在花蓮看戲

作者:莫兆忠

在澳門演小劇場,觀衆年齡層比較窄,除了劇場工作者外,就是大、中學生;然而這次演出,觀衆從藝術工作者到餐店店長,從大專學生到八十歲的老太太都有,據說花蓮在地的演出團體不多,就我知道的只有一個學生劇團,一個由在職者組成的“一人一故事劇團”,一個現代舞團,還有一個原住民劇團。在主辦單位的努力下,我們看的戲、拜訪的劇團比在台北的十多天還要多。
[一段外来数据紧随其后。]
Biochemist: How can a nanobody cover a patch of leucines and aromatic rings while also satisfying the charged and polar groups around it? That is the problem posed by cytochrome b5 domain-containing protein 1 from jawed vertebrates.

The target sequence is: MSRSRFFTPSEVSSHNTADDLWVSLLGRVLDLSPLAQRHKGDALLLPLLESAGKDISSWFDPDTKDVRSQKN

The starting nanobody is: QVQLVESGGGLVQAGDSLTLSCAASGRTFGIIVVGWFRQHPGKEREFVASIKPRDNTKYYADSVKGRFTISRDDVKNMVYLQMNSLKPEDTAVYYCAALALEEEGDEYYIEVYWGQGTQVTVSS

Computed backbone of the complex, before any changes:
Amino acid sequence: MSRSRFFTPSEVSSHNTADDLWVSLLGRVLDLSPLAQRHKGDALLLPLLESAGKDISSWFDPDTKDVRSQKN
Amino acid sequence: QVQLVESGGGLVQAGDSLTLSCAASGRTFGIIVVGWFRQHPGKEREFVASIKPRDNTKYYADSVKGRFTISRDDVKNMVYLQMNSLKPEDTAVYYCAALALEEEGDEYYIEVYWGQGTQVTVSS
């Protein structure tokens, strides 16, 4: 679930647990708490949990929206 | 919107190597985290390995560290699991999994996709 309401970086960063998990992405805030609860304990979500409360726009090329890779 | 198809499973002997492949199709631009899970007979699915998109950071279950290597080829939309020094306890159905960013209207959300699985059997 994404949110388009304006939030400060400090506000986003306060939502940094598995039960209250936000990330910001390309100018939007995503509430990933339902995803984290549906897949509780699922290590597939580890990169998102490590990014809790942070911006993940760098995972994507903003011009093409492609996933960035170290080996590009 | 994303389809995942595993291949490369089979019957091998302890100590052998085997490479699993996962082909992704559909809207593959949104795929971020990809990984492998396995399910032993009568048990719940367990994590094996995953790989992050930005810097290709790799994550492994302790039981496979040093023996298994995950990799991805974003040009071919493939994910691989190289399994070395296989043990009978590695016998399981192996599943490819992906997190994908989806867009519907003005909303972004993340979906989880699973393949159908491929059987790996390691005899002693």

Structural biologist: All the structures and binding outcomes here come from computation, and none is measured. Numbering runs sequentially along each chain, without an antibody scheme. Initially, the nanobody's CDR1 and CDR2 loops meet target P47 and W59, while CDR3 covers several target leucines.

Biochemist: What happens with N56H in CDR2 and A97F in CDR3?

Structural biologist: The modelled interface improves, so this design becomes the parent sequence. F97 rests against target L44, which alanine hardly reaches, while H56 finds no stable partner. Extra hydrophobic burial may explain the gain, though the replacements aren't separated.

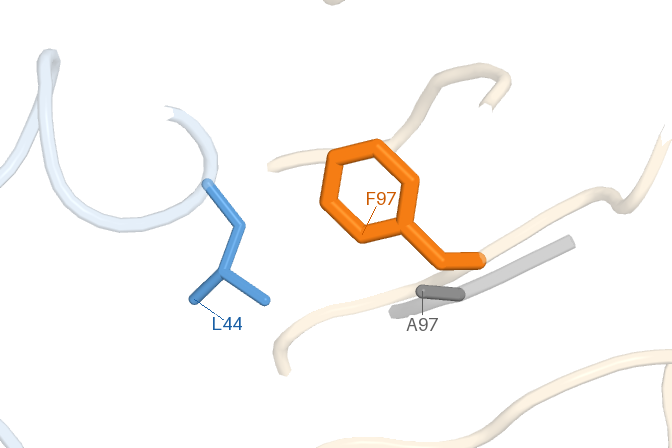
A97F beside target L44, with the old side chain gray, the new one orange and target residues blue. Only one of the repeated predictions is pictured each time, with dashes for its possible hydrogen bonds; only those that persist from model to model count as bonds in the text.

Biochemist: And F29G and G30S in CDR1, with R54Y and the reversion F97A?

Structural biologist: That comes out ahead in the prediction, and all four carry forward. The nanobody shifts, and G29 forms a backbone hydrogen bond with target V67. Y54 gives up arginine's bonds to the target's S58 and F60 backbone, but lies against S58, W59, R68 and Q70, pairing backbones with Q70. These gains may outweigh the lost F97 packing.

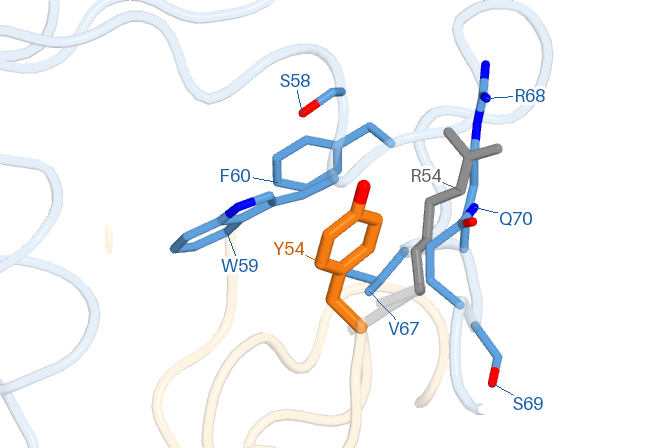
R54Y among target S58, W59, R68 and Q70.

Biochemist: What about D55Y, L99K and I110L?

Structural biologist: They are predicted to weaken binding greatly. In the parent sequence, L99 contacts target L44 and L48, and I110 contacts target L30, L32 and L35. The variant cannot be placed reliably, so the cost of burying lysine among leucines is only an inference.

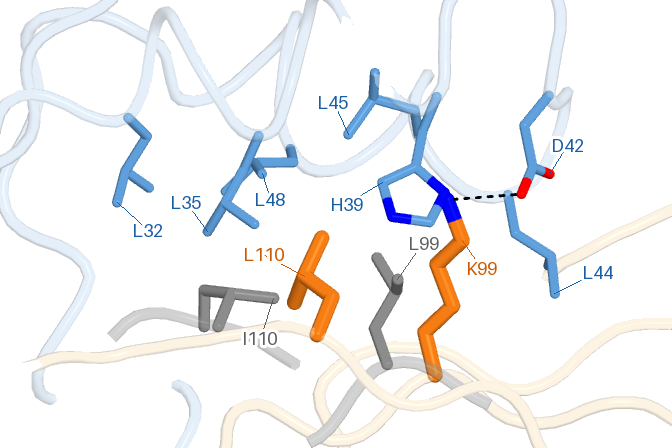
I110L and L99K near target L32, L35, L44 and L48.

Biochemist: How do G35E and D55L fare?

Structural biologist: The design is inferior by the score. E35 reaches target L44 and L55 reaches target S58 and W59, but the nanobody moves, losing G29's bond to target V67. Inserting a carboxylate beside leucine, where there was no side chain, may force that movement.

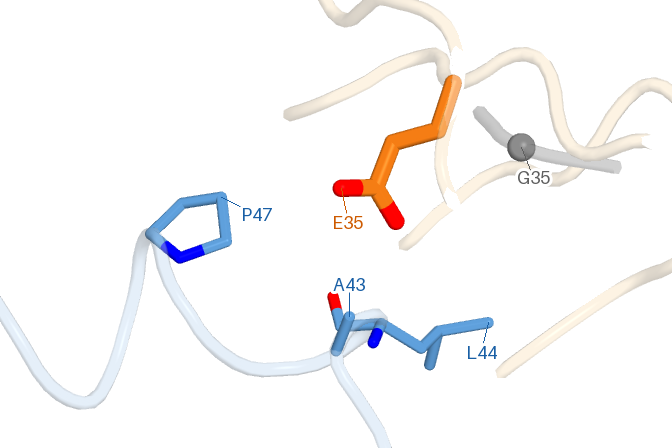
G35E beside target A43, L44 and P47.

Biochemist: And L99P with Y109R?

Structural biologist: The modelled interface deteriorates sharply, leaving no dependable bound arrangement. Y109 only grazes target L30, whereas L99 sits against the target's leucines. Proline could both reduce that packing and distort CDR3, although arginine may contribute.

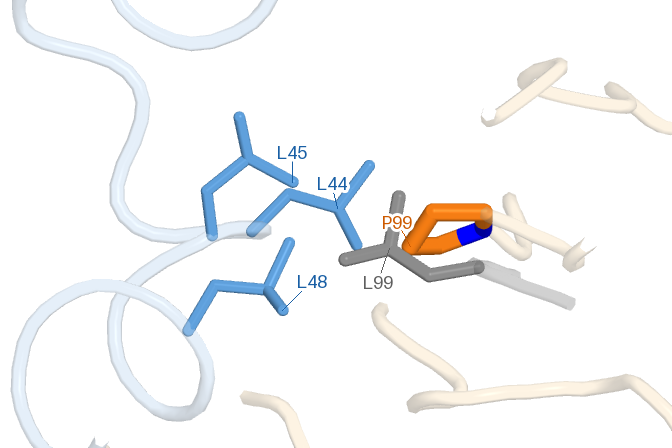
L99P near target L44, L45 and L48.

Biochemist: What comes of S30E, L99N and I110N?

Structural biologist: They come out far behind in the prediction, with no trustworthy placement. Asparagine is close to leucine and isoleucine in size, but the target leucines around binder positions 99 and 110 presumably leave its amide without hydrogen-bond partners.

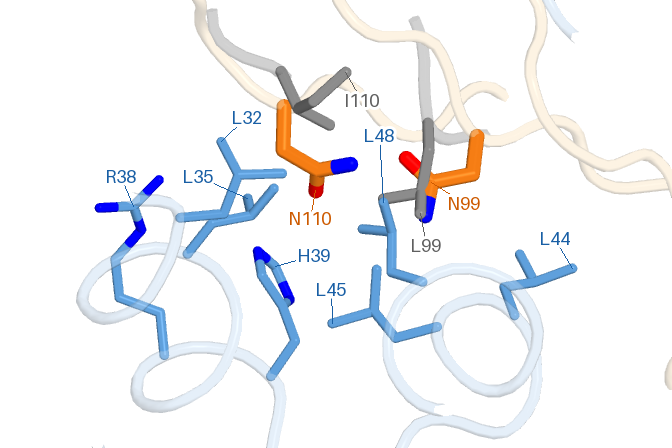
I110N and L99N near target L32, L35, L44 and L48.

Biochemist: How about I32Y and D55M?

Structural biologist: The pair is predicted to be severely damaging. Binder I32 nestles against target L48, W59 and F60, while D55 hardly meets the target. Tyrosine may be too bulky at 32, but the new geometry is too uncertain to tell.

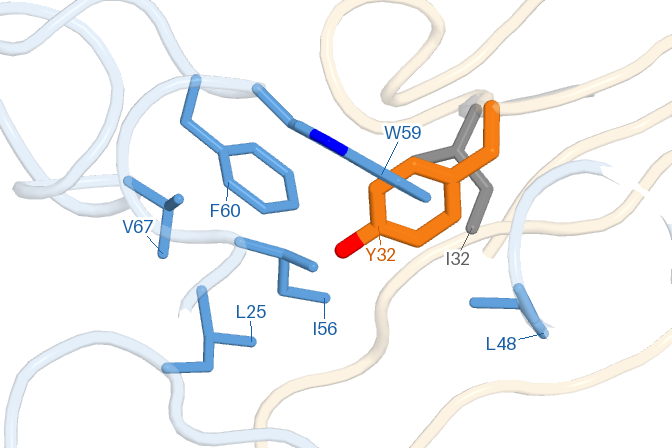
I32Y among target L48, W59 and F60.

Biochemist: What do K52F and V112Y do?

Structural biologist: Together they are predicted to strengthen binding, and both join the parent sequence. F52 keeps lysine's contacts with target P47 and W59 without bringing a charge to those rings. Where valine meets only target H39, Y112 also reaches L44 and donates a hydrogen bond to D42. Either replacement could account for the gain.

演出前一天我跟文敎基金會的珮瑾去看山東野表演坊的演出《素描》,山東野每年固定在暑假期間演出,這個傳統延續至今剛好十年,彷彿成為花蓮戲劇每年一次的儀式;劇團雖已十歲,演出者和創作的題材卻十分年輕,據說每年都是新一批年輕學子擔綱演出與創作,水平算不上專業卻落力認眞。在這個每年一度的戲劇儀式中,我看到花蓮年靑人所關心的話題,竟跟澳門的靑少年劇場十分相似,都有家庭、學業的壓力,對物質的追求與掙扎,但卻未能看到反映他們心目中的花蓮的在地思考。演出的地點是花蓮文化創意園區,過去這裡是個廢置的酒厰,外貌跟台北的華山有點像,同樣被政府開發成文化創意園區,外判給一些民間團體或企業管理與營運;山東野的演出後,園區又舉辦了“好家,在社區”和“原聲音樂節”兩種活動,思鋒推薦我們去看台東都蘭山劇團的《路有多長》。

都蘭,是阿美族的聚落,劇中講述日軍撤走後,國民政府接管台灣,都蘭人被誘騙去當兵,無辜捲入國共戰爭與文革之中,一去六十年,當年五十三人被徵去,回來的只有六人;原以為台灣原住民的故事跟我十分遙遠,然而,當劇場中響起《國際歌》的前奏,一個身上掛着“牛鬼蛇神”四個大字的都蘭人,被兩個紅衛兵推着走時,我才驚覺一個部落的某段歷史被邊緣化或掩埋的傷痛,而一般被記載和講述的“歷史”,究竟離真正的“過去”有多遠?原住民的表演,過去我只看過一些給旅客看的歌舞,展示着被觀賞的狂歡與神聖,可是都蘭山劇團的《路有多長》卻給予我想像以外的,也是聲音最眞切的原住民表演。雖然劇中原住民的身體、歌舞儀式與西方戲劇制式仍未能好好融合,可演出的歷史意義遠比美學上的實驗巨大。